PhD.Dissertation Defense:Fetiye Esin Yakın
THE COMPARATIVE STUDY ON THE EFFECT OF PROCESS PARAMETERS, THERMAL ENVIRONMENTS, AND THICKNESS VARIATIONS IN THE MANUFACTURING OF THERMOSET COMPOSITES BY VARIOUS FIBER ORIENTATIONS UTILIZATION OF AFP PROCESS
Fetiye Esin YAKIN
Manufacturing Engineering, PhD Dissertation, 2024
Thesis Jury
Assoc. Prof. Hatice Sinem ŞAŞ ÇAYCI (Thesis Advisor), Prof.Mehmet YILDIZ, Prof. Murat SÖZER, Assoc. Prof. Volkan ESKİZEYBEK, Assoc. Prof. Bekir DIZMAN
Date & Time: 20th December, 2024 – 16.00 PM
Place: FENSL058
Zoom link: https://sabanciuniv.zoom.us/j/6938110217?omn=92895581011
Keywords : Automated Fiber Placement Method, Thermoset Based Composite Laminations, Thermal Fluctuation Environment, Ply-Drop Lay-ups, Mechanical Performance
Abstract
Carbon fiber-reinforced polymer composites (CFRPCs) exhibit exceptional stiffness-to-weight ratios and outstanding load-carrying capacities under diverse operational conditions, making them indispensable in aerospace applications for decades. Automated Fiber Placement (AFP) is a cutting-edge manufacturing technique employed to fabricate high-quality composite components with precise fiber orientations and minimal material waste. One of the primary advantages of AFP is its capability to tailor the mechanical behavior of composite materials through strategic adjustments in fiber orientation and laminate thickness. This thesis focuses on the effect of consolidation force, a critical process parameter, on the mechanical and fracture performance of composite laminations produced using AFP. The thesis first investigates the influence of consolidation force variations on the mechanical properties, fracture performance, and damage mechanisms of various stacking sequence laminations under room temperature (RT) conditions.

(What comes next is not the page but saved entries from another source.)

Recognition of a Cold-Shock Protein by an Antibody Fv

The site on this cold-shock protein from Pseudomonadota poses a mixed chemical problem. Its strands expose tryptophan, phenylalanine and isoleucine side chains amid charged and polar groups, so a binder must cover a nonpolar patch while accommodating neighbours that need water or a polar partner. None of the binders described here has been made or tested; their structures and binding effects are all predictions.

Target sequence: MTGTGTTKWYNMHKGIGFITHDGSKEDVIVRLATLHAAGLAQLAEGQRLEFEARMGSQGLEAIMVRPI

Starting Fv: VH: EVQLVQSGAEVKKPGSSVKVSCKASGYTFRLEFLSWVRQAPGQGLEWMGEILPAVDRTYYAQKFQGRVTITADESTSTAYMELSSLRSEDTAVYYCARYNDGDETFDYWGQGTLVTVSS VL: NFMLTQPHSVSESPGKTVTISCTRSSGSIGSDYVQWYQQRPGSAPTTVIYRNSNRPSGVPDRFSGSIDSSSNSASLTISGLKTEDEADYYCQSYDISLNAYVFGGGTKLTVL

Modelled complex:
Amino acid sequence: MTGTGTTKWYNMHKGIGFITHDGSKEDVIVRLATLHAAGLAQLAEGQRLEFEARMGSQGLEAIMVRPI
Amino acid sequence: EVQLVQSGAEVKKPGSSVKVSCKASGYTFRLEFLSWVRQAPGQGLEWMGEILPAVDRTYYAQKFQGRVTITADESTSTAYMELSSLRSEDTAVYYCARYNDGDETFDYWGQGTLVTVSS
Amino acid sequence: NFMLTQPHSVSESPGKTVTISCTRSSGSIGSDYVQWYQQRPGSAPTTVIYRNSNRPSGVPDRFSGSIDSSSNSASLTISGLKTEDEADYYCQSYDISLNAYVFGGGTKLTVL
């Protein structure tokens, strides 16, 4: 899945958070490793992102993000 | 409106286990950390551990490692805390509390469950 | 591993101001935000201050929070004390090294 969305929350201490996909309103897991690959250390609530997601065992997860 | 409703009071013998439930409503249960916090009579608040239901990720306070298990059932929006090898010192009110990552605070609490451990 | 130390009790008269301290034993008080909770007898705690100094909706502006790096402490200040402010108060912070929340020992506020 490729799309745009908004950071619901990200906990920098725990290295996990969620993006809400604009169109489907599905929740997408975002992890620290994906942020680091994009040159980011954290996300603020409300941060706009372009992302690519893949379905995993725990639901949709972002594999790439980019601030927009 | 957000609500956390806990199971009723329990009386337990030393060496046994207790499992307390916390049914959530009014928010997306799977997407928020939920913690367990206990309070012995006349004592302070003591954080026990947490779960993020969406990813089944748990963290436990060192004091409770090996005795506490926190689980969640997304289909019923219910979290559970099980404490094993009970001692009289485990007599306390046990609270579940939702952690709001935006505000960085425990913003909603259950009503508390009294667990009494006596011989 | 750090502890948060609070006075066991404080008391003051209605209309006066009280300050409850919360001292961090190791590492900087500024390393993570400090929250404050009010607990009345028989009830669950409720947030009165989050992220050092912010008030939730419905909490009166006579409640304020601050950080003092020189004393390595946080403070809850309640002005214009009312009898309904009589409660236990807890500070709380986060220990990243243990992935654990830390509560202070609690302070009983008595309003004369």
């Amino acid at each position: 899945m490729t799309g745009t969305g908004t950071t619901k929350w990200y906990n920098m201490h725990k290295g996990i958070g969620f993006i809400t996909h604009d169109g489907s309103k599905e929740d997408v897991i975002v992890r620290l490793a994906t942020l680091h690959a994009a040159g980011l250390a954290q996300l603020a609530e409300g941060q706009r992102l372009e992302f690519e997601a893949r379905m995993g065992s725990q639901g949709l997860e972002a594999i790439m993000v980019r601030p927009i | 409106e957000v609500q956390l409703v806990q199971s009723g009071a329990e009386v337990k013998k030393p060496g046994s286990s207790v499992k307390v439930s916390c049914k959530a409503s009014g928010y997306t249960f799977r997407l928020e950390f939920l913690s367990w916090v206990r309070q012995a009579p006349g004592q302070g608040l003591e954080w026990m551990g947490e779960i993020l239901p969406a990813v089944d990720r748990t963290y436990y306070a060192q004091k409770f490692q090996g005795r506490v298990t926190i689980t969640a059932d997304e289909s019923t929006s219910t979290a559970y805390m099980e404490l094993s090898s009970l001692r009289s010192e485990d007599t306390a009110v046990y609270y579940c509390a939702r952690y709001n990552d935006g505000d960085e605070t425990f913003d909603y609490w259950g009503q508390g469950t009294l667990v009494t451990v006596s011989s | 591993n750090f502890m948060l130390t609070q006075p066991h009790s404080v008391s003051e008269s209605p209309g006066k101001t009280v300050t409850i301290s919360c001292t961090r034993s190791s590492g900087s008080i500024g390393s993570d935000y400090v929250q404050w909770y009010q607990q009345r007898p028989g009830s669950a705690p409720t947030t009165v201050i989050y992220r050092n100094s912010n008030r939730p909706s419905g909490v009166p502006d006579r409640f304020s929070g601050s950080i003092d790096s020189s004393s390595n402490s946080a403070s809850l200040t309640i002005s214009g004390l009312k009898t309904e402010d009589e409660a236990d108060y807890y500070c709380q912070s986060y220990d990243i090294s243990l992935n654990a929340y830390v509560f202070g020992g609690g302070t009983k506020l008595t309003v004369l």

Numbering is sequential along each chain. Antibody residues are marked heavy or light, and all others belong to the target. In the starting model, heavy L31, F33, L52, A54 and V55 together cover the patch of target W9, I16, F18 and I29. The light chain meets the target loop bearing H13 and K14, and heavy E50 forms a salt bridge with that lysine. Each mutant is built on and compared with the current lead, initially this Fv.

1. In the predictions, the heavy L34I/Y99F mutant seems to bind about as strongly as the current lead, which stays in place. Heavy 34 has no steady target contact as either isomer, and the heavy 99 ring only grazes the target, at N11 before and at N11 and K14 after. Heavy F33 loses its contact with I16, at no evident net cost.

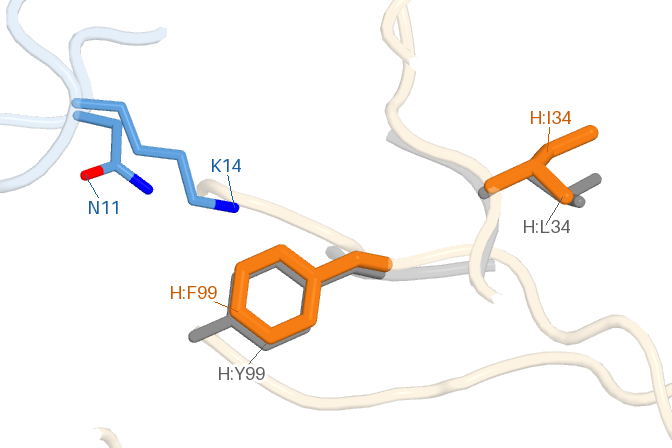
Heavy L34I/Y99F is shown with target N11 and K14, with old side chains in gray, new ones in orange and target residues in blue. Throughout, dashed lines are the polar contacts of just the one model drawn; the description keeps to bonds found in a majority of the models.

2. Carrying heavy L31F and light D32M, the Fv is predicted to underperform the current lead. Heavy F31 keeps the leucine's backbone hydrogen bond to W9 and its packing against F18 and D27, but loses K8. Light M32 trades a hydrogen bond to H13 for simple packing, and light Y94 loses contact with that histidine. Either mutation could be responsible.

Subsequently, the thesis examines the static, dynamic, and fracture behavior of AFP-produced laminations with different consolidation forces under thermal cycling (TC) environments, simulating fluctuating operational conditions. By comparing RT and TC environments, the findings reveal that thermal cycling enhances the mechanical and fracture behaviors of specific stacking sequences, attributed to the tailored effects of consolidation force. Furthermore, the thesis evaluates the impact of thickness variations on the mechanical performance and damage mechanisms of stacking sequences fabricated via AFP. In conclusion, this research demonstrates that consolidation force is a pivotal process parameter in optimizing the mechanical and fracture properties of composite laminations with varied stacking sequences. The insights provided by the thesis contribute to the advancement of AFP technology for producing reliable, high-performance composite materials under diverse environmental and thickness variation conditions.